Exercise directions: Copy, word for word, the lines below from the one containing "## Trial 2: A9L" up to and including the one containing "## Trial 3: N30L", with pictures left out.

(Source records)
BEGIN
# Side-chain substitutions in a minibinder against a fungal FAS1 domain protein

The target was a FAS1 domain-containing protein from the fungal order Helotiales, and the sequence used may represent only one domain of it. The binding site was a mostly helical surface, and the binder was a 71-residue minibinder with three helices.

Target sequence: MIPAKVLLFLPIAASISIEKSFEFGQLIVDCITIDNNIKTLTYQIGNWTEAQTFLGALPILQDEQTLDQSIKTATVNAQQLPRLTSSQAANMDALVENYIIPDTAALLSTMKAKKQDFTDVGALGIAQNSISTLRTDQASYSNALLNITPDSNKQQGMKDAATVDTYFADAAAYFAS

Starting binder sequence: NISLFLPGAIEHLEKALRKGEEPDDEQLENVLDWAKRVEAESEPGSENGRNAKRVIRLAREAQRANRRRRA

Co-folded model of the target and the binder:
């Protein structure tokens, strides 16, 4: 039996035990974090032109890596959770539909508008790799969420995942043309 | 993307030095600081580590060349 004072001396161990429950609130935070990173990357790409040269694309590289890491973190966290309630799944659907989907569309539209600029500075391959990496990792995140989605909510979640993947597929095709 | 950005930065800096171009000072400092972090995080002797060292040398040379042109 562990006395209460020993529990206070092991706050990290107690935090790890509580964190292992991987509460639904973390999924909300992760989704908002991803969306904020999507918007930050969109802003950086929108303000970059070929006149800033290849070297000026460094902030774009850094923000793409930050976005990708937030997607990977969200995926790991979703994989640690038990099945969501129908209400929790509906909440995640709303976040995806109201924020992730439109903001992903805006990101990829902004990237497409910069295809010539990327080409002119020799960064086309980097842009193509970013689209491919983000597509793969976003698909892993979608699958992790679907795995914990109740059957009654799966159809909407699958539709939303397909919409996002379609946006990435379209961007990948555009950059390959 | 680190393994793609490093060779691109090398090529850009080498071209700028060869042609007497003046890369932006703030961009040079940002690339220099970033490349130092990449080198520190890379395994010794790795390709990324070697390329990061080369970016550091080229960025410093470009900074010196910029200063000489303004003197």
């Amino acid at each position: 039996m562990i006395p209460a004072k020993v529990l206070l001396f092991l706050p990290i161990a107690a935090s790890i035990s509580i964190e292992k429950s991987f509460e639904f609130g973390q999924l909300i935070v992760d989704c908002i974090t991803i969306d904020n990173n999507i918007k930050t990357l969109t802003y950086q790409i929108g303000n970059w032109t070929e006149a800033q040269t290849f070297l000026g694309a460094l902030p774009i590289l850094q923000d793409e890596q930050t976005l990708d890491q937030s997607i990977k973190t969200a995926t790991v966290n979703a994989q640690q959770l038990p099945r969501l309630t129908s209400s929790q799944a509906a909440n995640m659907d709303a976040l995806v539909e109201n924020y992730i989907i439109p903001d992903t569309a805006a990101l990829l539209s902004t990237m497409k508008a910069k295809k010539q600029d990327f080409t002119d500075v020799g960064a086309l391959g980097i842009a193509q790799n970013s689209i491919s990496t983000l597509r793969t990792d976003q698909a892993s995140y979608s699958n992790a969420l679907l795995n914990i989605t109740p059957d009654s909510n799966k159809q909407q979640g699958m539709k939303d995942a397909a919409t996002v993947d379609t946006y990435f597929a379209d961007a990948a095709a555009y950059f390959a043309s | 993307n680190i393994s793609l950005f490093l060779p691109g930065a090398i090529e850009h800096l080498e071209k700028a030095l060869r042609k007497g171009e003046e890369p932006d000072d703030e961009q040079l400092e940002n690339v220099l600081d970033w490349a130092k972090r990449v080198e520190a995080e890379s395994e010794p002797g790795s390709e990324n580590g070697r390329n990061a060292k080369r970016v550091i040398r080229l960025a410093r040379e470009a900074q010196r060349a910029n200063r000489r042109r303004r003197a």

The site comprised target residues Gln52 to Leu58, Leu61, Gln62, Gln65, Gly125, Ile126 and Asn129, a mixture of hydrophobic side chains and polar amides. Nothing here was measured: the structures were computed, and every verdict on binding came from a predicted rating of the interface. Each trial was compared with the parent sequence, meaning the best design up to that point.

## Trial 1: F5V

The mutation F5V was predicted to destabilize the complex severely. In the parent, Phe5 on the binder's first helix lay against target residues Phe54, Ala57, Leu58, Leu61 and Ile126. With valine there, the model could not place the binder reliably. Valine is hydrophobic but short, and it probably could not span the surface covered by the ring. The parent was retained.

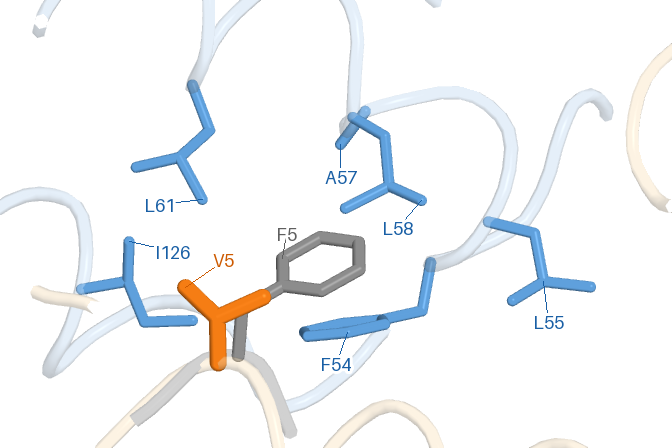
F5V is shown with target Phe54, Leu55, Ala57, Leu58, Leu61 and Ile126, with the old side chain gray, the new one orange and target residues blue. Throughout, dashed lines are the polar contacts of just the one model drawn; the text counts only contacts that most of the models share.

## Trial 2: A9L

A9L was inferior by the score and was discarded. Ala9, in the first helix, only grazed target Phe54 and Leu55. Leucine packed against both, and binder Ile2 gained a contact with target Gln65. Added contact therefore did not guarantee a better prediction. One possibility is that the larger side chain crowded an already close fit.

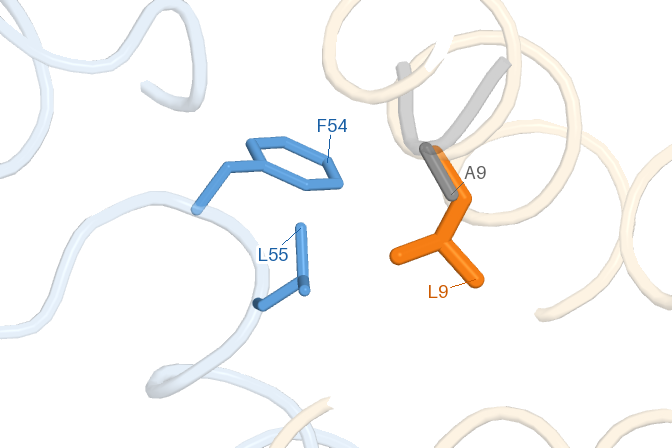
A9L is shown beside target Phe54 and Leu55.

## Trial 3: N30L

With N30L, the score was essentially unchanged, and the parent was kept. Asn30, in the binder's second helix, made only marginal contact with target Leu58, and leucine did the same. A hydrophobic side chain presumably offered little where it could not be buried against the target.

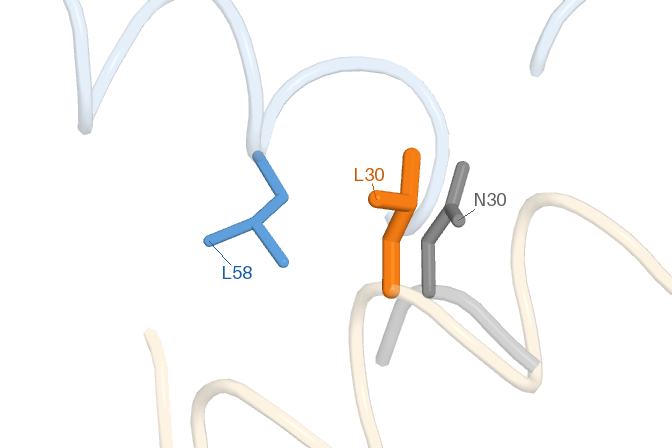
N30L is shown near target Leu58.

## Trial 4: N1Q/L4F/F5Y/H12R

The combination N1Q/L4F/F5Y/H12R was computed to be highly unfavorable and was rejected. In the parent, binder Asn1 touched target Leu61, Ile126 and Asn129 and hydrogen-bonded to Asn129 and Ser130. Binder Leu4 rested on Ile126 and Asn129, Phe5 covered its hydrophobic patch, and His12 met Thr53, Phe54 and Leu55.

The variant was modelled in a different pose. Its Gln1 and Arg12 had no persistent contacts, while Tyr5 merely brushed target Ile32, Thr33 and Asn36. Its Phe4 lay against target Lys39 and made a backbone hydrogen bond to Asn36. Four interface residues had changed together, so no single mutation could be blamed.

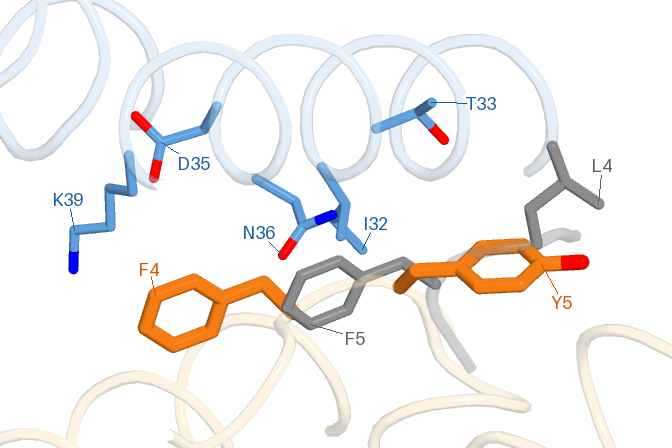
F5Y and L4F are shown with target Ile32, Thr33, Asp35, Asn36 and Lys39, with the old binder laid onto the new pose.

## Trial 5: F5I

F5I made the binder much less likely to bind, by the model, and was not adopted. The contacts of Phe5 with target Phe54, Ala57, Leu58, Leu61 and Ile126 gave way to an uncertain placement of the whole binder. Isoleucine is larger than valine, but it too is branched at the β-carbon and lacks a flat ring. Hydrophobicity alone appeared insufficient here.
END
Solution to this problem:
## Trial 2: A9L

A9L was inferior by the score and was discarded. Ala9, in the first helix, only grazed target Phe54 and Leu55. Leucine packed against both, and binder Ile2 gained a contact with target Gln65. Added contact therefore did not guarantee a better prediction. One possibility is that the larger side chain crowded an already close fit.

A9L is shown beside target Phe54 and Leu55.

## Trial 3: N30L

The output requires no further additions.